About this task -> Leave the pictures out and print every record below exactly as it stands.

======== Extracted material ========

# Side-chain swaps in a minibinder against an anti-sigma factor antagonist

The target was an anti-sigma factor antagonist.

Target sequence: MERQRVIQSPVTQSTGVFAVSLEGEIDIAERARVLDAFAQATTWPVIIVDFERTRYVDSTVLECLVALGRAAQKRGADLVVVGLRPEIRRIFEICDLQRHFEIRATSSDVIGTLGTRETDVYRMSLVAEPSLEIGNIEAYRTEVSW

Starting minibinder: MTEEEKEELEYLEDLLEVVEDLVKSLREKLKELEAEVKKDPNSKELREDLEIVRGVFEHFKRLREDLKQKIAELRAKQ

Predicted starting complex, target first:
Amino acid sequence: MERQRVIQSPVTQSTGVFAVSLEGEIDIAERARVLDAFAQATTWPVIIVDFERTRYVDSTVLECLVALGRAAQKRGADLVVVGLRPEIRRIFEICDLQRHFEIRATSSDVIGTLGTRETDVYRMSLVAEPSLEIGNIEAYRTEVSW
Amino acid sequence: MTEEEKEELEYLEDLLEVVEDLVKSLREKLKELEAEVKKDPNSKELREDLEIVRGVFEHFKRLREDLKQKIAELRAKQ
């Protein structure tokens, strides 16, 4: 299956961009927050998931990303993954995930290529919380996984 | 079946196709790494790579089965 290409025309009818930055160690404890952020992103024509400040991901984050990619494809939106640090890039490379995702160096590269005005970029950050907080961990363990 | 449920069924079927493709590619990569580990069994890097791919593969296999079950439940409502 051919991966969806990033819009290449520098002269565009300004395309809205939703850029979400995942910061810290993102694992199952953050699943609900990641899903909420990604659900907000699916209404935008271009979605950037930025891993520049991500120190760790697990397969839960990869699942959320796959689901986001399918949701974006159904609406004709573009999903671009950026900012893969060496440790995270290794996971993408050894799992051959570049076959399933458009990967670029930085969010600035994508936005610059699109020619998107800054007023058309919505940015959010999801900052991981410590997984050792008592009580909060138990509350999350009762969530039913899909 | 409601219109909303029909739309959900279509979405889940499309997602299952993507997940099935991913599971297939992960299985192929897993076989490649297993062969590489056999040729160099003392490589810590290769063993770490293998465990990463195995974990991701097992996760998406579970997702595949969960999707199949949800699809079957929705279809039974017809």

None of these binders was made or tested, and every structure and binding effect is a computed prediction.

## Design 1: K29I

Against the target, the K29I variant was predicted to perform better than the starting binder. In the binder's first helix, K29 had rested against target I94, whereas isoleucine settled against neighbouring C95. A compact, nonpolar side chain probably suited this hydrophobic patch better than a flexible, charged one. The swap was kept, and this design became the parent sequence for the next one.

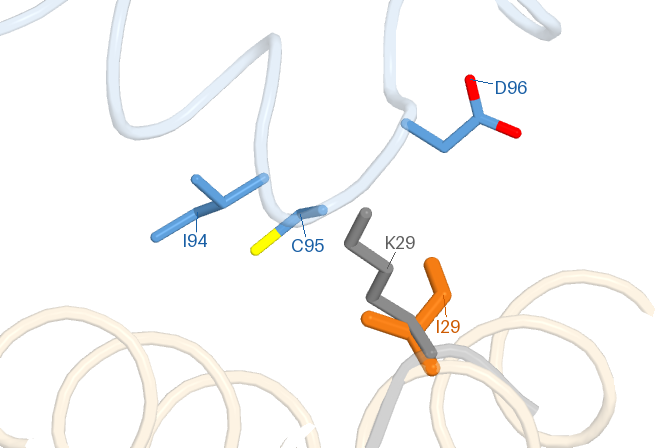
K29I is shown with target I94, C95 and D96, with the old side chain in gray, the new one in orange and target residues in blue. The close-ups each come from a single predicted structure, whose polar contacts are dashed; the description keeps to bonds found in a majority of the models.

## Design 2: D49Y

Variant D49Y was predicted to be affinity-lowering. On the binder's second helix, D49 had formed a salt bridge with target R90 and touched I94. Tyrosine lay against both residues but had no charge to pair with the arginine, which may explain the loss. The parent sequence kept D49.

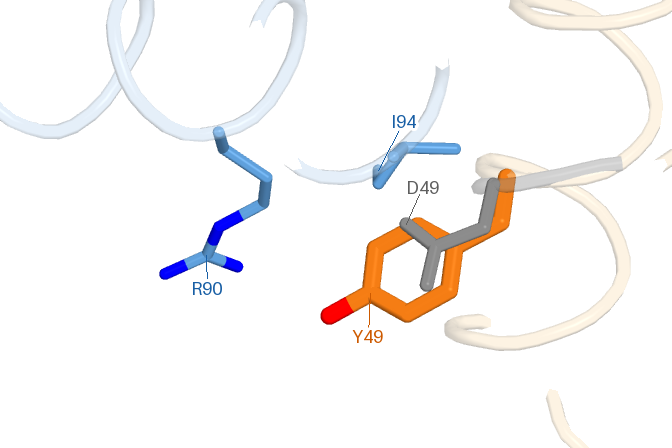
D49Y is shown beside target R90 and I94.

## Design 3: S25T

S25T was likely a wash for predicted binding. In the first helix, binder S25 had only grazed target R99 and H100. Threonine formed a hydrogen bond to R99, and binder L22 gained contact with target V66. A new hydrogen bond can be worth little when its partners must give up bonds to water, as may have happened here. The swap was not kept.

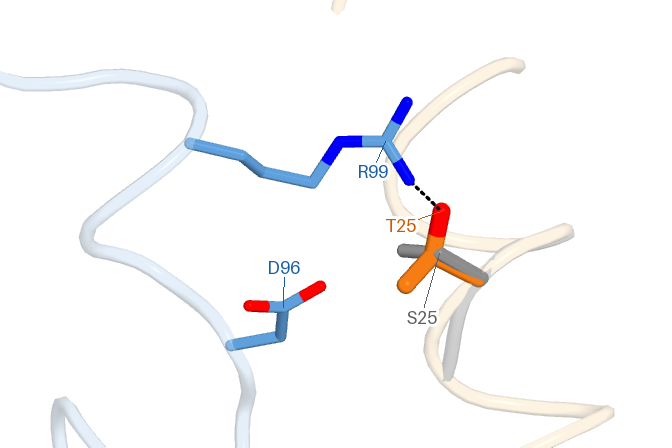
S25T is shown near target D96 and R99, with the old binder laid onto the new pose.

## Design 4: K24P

========

Exercise answer ->
# Side-chain swaps in a minibinder against an anti-sigma factor antagonist

The target was an anti-sigma factor antagonist.

Target sequence: MERQRVIQSPVTQSTGVFAVSLEGEIDIAERARVLDAFAQATTWPVIIVDFERTRYVDSTVLECLVALGRAAQKRGADLVVVGLRPEIRRIFEICDLQRHFEIRATSSDVIGTLGTRETDVYRMSLVAEPSLEIGNIEAYRTEVSW

Starting minibinder: MTEEEKEELEYLEDLLEVVEDLVKSLREKLKELEAEVKKDPNSKELREDLEIVRGVFEHFKRLREDLKQKIAELRAKQ

Predicted starting complex, target first:
Amino acid sequence: MERQRVIQSPVTQSTGVFAVSLEGEIDIAERARVLDAFAQATTWPVIIVDFERTRYVDSTVLECLVALGRAAQKRGADLVVVGLRPEIRRIFEICDLQRHFEIRATSSDVIGTLGTRETDVYRMSLVAEPSLEIGNIEAYRTEVSW
Amino acid sequence: MTEEEKEELEYLEDLLEVVEDLVKSLREKLKELEAEVKKDPNSKELREDLEIVRGVFEHFKRLREDLKQKIAELRAKQ
């Protein structure tokens, strides 16, 4: 299956961009927050998931990303993954995930290529919380996984 | 079946196709790494790579089965 290409025309009818930055160690404890952020992103024509400040991901984050990619494809939106640090890039490379995702160096590269005005970029950050907080961990363990 | 449920069924079927493709590619990569580990069994890097791919593969296999079950439940409502 051919991966969806990033819009290449520098002269565009300004395309809205939703850029979400995942910061810290993102694992199952953050699943609900990641899903909420990604659900907000699916209404935008271009979605950037930025891993520049991500120190760790697990397969839960990869699942959320796959689901986001399918949701974006159904609406004709573009999903671009950026900012893969060496440790995270290794996971993408050894799992051959570049076959399933458009990967670029930085969010600035994508936005610059699109020619998107800054007023058309919505940015959010999801900052991981410590997984050792008592009580909060138990509350999350009762969530039913899909 | 409601219109909303029909739309959900279509979405889940499309997602299952993507997940099935991913599971297939992960299985192929897993076989490649297993062969590489056999040729160099003392490589810590290769063993770490293998465990990463195995974990991701097992996760998406579970997702595949969960999707199949949800699809079957929705279809039974017809």

None of these binders was made or tested, and every structure and binding effect is a computed prediction.

## Design 1: K29I

Against the target, the K29I variant was predicted to perform better than the starting binder. In the binder's first helix, K29 had rested against target I94, whereas isoleucine settled against neighbouring C95. A compact, nonpolar side chain probably suited this hydrophobic patch better than a flexible, charged one. The swap was kept, and this design became the parent sequence for the next one.

K29I is shown with target I94, C95 and D96, with the old side chain in gray, the new one in orange and target residues in blue. The close-ups each come from a single predicted structure, whose polar contacts are dashed; the description keeps to bonds found in a majority of the models.

## Design 2: D49Y

Variant D49Y was predicted to be affinity-lowering. On the binder's second helix, D49 had formed a salt bridge with target R90 and touched I94. Tyrosine lay against both residues but had no charge to pair with the arginine, which may explain the loss. The parent sequence kept D49.

D49Y is shown beside target R90 and I94.

## Design 3: S25T

S25T was likely a wash for predicted binding. In the first helix, binder S25 had only grazed target R99 and H100. Threonine formed a hydrogen bond to R99, and binder L22 gained contact with target V66. A new hydrogen bond can be worth little when its partners must give up bonds to water, as may have happened here. The swap was not kept.

S25T is shown near target D96 and R99, with the old binder laid onto the new pose.

## Design 4: K24P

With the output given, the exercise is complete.